- Asian indices rebounded strongly despite the lack of support from S&P500 futures.
- The PBOC intervened in the currency markets to provide a cushion for the weakening yuan.
- The DXY is down to a two-week low at 110.76 as alpha on US government bonds fell.
Markets in the Asian domain rebounded strongly from individual headwinds despite a vertical drop in S&P500 futures. The 500-stock futures basket fell 0.90% after a three-day buying spree as tech giant Microsoft (MSFT) cut its sales growth forecast by 5%. Morgan Stanley economists believe the S&P500 rally may well extend into the 4000/4150 area. Therefore, a drop in the US index could be seen as a corrective move.

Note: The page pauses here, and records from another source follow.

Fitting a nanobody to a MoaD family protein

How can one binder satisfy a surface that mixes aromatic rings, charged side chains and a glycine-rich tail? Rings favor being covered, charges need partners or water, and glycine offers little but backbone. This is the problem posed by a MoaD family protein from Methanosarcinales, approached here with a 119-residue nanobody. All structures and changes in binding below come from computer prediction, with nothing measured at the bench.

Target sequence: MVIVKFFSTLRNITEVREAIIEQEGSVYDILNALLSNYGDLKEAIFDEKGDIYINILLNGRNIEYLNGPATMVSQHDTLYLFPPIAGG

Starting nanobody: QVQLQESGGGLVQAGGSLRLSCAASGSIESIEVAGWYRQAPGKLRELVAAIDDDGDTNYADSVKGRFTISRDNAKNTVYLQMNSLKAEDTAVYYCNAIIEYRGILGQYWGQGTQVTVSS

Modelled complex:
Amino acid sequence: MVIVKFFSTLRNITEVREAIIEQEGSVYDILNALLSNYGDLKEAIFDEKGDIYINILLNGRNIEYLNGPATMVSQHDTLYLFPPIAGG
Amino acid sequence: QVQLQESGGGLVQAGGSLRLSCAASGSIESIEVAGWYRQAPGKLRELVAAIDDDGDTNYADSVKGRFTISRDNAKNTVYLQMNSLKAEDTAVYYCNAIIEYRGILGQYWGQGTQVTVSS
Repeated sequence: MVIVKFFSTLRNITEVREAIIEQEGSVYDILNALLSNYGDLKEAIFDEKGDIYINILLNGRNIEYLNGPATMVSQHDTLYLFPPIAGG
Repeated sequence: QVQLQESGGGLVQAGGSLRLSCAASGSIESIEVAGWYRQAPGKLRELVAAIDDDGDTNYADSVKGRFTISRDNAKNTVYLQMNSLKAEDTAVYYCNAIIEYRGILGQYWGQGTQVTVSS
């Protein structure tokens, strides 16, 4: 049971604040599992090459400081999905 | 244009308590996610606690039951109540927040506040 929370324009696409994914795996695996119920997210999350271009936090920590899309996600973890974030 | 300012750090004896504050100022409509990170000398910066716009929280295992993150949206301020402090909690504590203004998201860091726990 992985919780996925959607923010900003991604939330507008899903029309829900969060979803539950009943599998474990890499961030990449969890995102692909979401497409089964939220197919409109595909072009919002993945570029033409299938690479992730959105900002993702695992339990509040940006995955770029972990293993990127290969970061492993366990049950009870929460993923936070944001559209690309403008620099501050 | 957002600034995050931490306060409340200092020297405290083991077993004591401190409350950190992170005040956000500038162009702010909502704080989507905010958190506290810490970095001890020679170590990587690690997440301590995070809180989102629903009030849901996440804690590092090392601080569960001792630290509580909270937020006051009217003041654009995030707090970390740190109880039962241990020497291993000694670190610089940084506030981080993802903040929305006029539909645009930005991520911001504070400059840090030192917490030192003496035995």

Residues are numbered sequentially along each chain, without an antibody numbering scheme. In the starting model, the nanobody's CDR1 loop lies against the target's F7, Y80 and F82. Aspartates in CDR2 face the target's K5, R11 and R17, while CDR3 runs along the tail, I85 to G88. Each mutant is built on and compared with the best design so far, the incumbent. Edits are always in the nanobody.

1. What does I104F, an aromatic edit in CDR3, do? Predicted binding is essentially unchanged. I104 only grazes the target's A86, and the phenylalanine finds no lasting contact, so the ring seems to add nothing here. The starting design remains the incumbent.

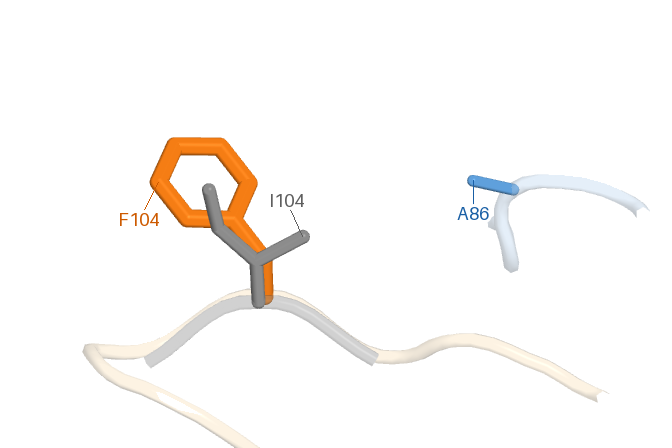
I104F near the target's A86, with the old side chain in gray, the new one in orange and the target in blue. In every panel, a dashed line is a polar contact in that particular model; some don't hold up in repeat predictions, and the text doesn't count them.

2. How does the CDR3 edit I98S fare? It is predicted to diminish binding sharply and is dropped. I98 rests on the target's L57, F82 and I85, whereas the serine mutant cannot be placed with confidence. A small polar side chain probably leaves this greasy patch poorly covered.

At press time, the Japanese Nikkei225 gained 0.84%, ChinaA50 jumped 1.15% and Hang Seng climbed 1.43%. Indian markets are closed due to Diwali Balipratipada.

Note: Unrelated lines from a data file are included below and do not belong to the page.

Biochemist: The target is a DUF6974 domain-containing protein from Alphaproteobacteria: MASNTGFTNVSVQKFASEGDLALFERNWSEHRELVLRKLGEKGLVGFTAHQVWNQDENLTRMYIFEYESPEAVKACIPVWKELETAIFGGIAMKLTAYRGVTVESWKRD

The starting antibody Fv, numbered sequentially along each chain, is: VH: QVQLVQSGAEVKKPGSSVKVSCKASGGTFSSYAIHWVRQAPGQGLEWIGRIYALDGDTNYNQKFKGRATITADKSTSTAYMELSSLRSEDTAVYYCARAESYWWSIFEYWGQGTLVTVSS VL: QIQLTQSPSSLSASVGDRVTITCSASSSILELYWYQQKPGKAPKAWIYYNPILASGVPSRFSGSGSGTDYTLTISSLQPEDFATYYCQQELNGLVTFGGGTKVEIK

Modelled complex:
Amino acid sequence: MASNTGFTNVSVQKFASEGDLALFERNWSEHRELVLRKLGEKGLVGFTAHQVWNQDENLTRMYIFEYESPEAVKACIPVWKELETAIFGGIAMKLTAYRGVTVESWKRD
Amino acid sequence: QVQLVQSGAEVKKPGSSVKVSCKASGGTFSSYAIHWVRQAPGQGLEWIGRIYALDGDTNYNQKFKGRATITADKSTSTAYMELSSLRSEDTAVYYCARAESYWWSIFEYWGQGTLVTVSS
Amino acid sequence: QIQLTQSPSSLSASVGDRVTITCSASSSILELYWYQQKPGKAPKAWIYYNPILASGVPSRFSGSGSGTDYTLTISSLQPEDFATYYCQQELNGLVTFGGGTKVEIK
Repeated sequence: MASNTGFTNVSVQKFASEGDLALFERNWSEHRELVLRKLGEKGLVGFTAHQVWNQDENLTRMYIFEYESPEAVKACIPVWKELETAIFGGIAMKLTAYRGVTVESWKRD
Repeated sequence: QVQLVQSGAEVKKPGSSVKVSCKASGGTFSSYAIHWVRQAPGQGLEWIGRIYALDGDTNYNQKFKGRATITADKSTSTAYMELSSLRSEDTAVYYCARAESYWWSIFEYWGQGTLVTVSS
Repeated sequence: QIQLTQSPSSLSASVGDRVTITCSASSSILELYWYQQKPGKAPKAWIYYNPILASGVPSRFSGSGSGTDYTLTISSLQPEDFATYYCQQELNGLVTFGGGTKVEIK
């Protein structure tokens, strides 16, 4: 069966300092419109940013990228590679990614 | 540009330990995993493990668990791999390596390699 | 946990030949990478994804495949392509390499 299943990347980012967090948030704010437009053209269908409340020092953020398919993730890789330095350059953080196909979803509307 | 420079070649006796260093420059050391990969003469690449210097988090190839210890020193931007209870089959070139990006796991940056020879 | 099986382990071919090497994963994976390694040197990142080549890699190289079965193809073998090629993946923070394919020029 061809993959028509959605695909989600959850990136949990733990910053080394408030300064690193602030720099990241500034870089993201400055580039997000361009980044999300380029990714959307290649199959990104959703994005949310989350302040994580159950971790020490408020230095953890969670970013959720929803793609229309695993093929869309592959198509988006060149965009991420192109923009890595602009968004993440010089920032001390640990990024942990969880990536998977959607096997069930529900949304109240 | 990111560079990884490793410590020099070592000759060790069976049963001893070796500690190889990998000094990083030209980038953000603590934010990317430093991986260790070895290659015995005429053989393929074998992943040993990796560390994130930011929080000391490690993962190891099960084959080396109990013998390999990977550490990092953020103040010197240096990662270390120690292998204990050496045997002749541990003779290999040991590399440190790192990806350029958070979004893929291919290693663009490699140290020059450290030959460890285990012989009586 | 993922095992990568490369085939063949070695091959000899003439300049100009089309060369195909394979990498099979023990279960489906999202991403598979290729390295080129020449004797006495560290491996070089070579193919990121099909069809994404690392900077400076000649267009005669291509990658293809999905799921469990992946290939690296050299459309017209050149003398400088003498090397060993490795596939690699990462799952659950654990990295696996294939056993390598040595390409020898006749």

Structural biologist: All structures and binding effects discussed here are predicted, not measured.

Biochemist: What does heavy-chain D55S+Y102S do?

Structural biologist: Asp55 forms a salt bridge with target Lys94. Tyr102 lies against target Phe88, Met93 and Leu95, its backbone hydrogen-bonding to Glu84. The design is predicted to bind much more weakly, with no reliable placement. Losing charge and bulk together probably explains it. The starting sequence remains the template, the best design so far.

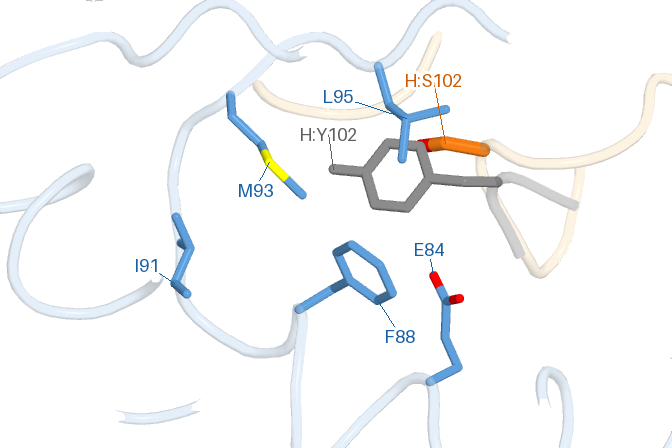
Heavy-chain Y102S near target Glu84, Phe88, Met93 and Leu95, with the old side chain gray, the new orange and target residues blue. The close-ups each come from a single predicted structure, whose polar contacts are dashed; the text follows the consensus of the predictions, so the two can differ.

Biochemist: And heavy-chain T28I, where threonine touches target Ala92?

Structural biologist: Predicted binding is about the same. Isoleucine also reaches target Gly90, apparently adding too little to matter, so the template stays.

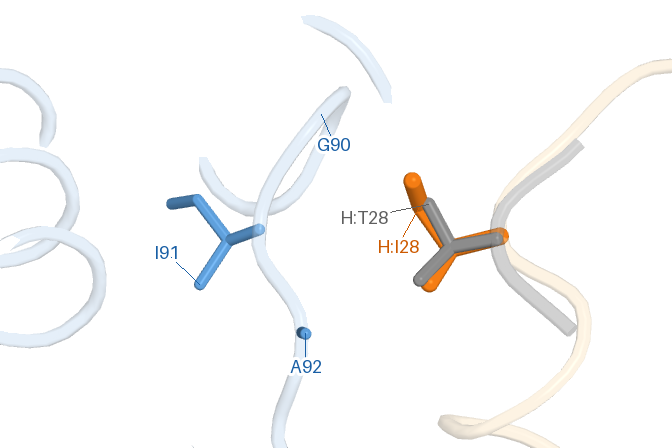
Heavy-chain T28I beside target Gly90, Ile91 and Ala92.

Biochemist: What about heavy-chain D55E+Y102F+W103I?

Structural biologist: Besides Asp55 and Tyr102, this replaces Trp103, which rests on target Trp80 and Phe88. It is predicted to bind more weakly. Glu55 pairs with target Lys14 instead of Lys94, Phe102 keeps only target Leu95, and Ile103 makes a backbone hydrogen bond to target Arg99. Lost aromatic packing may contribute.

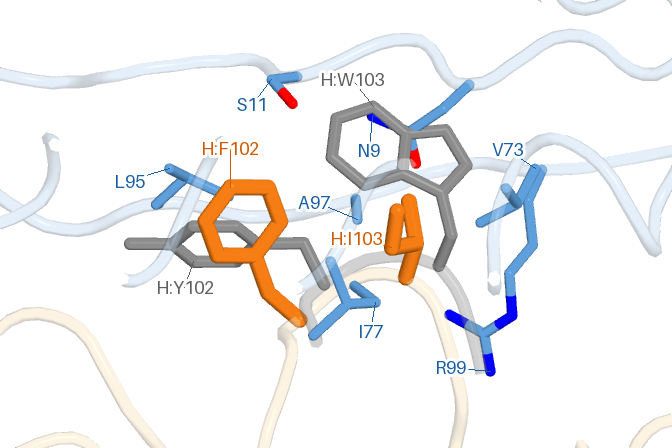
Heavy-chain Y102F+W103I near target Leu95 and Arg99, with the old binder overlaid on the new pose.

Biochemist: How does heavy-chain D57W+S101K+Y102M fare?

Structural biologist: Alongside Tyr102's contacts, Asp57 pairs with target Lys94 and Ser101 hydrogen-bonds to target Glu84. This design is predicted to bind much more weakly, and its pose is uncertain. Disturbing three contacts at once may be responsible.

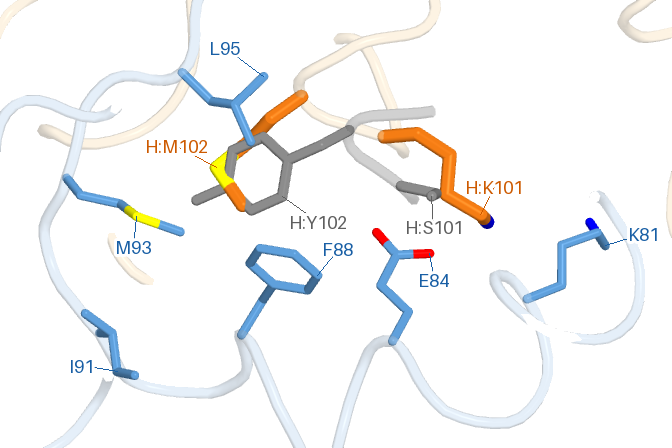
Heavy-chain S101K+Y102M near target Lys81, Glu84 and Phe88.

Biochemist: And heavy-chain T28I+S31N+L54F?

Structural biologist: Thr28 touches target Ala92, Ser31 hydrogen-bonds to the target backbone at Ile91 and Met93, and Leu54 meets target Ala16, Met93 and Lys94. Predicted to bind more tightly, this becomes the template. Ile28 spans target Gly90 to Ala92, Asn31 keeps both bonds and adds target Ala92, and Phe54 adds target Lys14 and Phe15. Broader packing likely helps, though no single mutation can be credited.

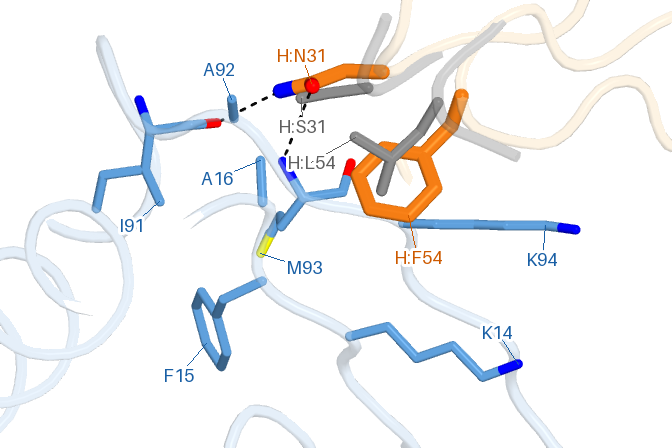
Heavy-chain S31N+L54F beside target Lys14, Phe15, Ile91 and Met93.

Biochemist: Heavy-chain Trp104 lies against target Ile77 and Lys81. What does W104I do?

Chinese markets rebounded strongly as investors shrugged off uncertainty that rose after the leadership of China’s third-term Jinping XI received the green signal. Meanwhile, Reuters reported that the People’s Bank of China (PBOC) intervened in currency markets to support the weakening yuan. Reports claim that Chinese state banks sold US dollars in onshore and offshore markets on Tuesday.

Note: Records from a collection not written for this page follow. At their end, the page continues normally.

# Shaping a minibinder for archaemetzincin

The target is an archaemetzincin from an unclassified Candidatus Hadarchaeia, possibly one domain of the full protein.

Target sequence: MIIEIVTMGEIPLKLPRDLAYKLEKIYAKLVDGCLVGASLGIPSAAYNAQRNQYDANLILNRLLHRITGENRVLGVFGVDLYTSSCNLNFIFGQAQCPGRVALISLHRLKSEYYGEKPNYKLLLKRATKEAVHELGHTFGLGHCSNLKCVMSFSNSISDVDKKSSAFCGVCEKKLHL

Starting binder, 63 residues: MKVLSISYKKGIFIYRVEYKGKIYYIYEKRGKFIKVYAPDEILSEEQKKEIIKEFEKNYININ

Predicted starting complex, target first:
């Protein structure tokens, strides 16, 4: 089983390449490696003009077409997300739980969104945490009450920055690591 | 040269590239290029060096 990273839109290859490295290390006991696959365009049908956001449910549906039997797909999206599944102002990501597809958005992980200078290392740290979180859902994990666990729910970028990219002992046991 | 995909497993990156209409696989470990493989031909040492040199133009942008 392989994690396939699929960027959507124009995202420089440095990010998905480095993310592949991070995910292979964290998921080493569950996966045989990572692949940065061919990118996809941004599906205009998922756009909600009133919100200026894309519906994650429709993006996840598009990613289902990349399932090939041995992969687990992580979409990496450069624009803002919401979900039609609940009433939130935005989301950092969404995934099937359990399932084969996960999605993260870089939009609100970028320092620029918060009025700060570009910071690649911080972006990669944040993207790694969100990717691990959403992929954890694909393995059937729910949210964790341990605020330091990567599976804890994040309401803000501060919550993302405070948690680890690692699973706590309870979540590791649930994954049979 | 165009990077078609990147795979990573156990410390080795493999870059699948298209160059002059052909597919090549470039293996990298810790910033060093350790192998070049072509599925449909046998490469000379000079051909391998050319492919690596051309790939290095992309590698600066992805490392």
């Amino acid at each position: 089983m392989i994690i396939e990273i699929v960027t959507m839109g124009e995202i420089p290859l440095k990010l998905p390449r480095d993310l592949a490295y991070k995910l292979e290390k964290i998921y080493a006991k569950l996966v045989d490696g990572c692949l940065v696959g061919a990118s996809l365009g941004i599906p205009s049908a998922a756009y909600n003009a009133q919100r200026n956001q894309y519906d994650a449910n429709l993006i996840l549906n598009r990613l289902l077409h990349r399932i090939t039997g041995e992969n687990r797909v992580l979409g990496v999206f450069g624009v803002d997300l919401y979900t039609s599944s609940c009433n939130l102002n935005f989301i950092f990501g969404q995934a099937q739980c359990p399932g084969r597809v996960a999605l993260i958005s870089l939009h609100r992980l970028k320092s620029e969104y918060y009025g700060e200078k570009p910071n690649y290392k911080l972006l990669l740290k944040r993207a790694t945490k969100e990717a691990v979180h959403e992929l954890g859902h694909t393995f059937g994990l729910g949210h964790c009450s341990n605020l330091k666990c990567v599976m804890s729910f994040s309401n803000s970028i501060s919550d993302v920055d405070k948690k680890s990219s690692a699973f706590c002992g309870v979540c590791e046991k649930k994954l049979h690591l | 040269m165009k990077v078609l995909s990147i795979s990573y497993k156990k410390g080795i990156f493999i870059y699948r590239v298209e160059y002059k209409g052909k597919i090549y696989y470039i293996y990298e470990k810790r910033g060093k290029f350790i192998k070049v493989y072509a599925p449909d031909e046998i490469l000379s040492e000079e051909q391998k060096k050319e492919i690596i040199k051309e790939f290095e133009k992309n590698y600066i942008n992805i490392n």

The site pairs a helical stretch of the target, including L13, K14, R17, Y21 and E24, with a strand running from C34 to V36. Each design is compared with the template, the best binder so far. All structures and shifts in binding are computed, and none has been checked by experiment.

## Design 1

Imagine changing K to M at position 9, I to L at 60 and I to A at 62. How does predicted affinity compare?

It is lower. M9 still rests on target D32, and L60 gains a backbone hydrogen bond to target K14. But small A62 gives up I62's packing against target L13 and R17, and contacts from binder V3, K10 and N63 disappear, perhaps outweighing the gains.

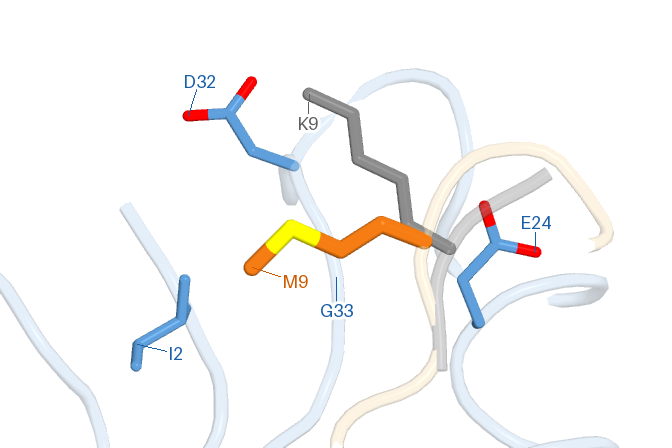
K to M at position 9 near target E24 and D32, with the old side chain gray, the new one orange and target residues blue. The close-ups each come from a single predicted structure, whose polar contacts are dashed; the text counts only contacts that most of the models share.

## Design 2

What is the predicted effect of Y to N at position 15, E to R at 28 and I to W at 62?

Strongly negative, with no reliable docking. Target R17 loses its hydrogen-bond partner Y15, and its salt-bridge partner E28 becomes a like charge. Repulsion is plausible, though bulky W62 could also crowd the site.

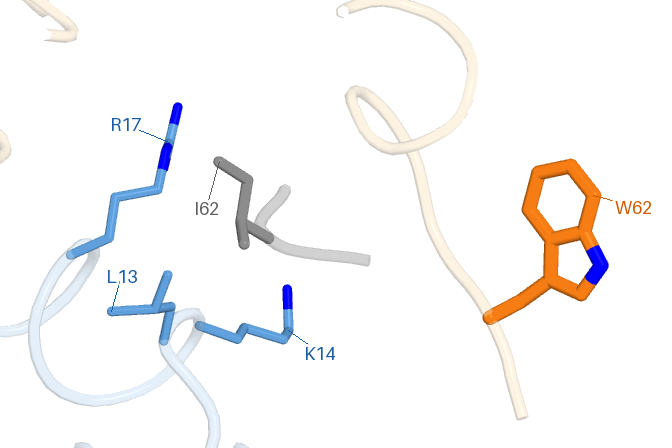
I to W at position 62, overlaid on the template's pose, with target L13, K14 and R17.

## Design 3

Japanese investors turned their attention to the Bank of Japan’s (BOJ) interest rate decision, due Friday. BOJ Governor Haruhiko Kuroda is expected to maintain a dovish tone on interest rates to protect the economy against external shocks. The prolonged weakness of the Japanese yen is having a significant impact on importers. Purchases of imported goods, from oil to foodstuffs, require US dollars for payments, hurting companies that rely on raw materials from foreign suppliers.
On the front of the US Dollar Index (DXY), the mighty DXY is showing a sharp move lower after failing to hold above the 111.00 hurdle. The DXY is likely to exit the 2-week low of 110.76 amid general optimism in the market mindset. Yields on the 10-year US Treasury fell further to 4.08%.